*YOUR INSTRUCTIONS*: Within the entries below, every line containing "thymidylate" is to be copied.
------ MATERIAL SUPPLIED
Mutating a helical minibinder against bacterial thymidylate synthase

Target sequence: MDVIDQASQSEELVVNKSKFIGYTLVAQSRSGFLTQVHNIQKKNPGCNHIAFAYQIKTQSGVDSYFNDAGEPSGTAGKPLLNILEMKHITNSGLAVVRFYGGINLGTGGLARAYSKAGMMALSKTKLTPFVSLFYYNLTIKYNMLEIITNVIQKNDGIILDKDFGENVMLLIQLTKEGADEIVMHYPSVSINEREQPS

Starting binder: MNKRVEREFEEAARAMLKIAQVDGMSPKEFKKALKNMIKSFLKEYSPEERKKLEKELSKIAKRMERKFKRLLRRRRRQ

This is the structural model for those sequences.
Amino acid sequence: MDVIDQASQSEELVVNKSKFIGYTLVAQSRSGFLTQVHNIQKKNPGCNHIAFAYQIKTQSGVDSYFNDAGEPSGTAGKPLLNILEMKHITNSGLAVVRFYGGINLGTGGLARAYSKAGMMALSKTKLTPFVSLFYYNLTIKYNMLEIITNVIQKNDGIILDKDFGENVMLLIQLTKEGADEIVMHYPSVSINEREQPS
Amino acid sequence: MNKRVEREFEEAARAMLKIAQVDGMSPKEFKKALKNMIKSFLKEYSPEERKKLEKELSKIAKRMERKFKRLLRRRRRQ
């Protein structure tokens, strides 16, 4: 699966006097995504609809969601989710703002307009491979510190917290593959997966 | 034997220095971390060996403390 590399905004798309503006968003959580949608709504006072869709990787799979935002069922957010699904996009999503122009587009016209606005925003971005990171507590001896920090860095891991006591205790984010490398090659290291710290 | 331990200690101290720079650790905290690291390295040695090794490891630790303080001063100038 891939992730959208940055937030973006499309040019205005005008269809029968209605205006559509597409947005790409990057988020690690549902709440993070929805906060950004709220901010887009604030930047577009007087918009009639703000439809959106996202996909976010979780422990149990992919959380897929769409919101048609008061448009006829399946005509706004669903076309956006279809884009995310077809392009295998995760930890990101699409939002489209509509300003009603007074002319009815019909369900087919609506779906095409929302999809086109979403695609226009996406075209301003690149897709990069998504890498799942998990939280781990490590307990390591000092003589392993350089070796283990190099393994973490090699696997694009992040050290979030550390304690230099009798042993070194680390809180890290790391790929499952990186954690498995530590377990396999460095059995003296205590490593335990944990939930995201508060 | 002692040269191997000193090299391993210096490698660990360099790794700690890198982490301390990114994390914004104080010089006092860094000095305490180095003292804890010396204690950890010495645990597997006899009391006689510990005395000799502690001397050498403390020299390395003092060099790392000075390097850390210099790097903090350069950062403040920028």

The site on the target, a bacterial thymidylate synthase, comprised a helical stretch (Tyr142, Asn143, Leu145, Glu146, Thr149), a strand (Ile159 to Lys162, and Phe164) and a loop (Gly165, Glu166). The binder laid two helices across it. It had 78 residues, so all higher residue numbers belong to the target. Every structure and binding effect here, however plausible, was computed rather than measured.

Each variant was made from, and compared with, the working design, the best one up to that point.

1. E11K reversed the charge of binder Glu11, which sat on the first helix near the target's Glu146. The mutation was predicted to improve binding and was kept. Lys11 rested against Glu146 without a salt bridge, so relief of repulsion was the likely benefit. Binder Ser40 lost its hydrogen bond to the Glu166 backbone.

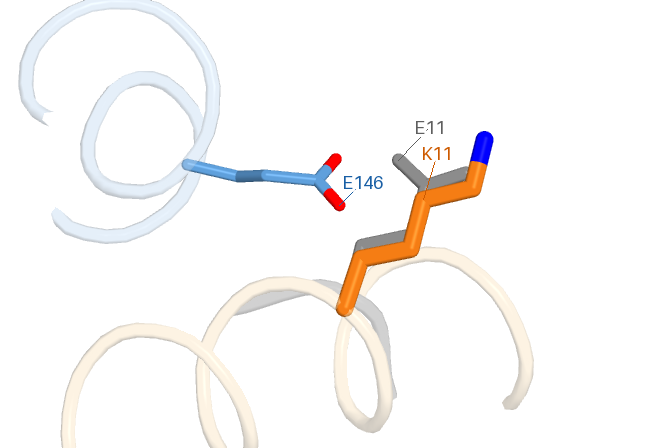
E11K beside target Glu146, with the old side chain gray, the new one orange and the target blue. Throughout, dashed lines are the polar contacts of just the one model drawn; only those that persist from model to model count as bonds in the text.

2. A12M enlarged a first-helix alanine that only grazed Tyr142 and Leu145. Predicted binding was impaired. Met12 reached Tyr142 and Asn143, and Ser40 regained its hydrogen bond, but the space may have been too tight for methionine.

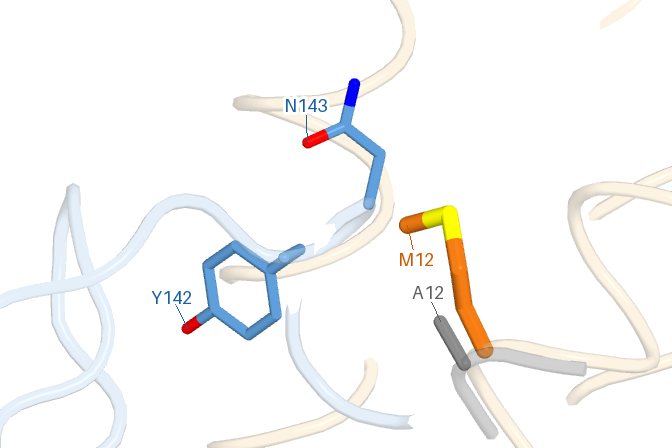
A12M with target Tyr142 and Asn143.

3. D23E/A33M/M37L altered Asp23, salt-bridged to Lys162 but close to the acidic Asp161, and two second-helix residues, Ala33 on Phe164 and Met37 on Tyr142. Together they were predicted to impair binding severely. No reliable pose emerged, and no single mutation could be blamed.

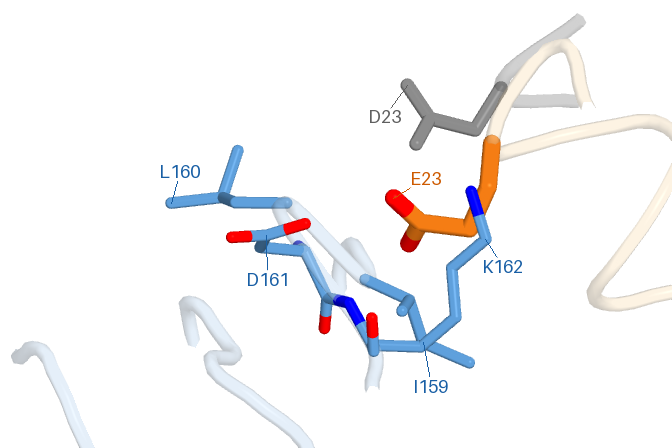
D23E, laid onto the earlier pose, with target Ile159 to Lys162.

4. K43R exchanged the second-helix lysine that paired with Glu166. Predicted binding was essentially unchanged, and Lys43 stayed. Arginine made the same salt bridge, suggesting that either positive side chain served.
------------
*ANSWER TO THE EXERCISE*:
Mutating a helical minibinder against bacterial thymidylate synthase
The site on the target, a bacterial thymidylate synthase, comprised a helical stretch (Tyr142, Asn143, Leu145, Glu146, Thr149), a strand (Ile159 to Lys162, and Phe164) and a loop (Gly165, Glu166). The binder laid two helices across it. It had 78 residues, so all higher residue numbers belong to the target. Every structure and binding effect here, however plausible, was computed rather than measured.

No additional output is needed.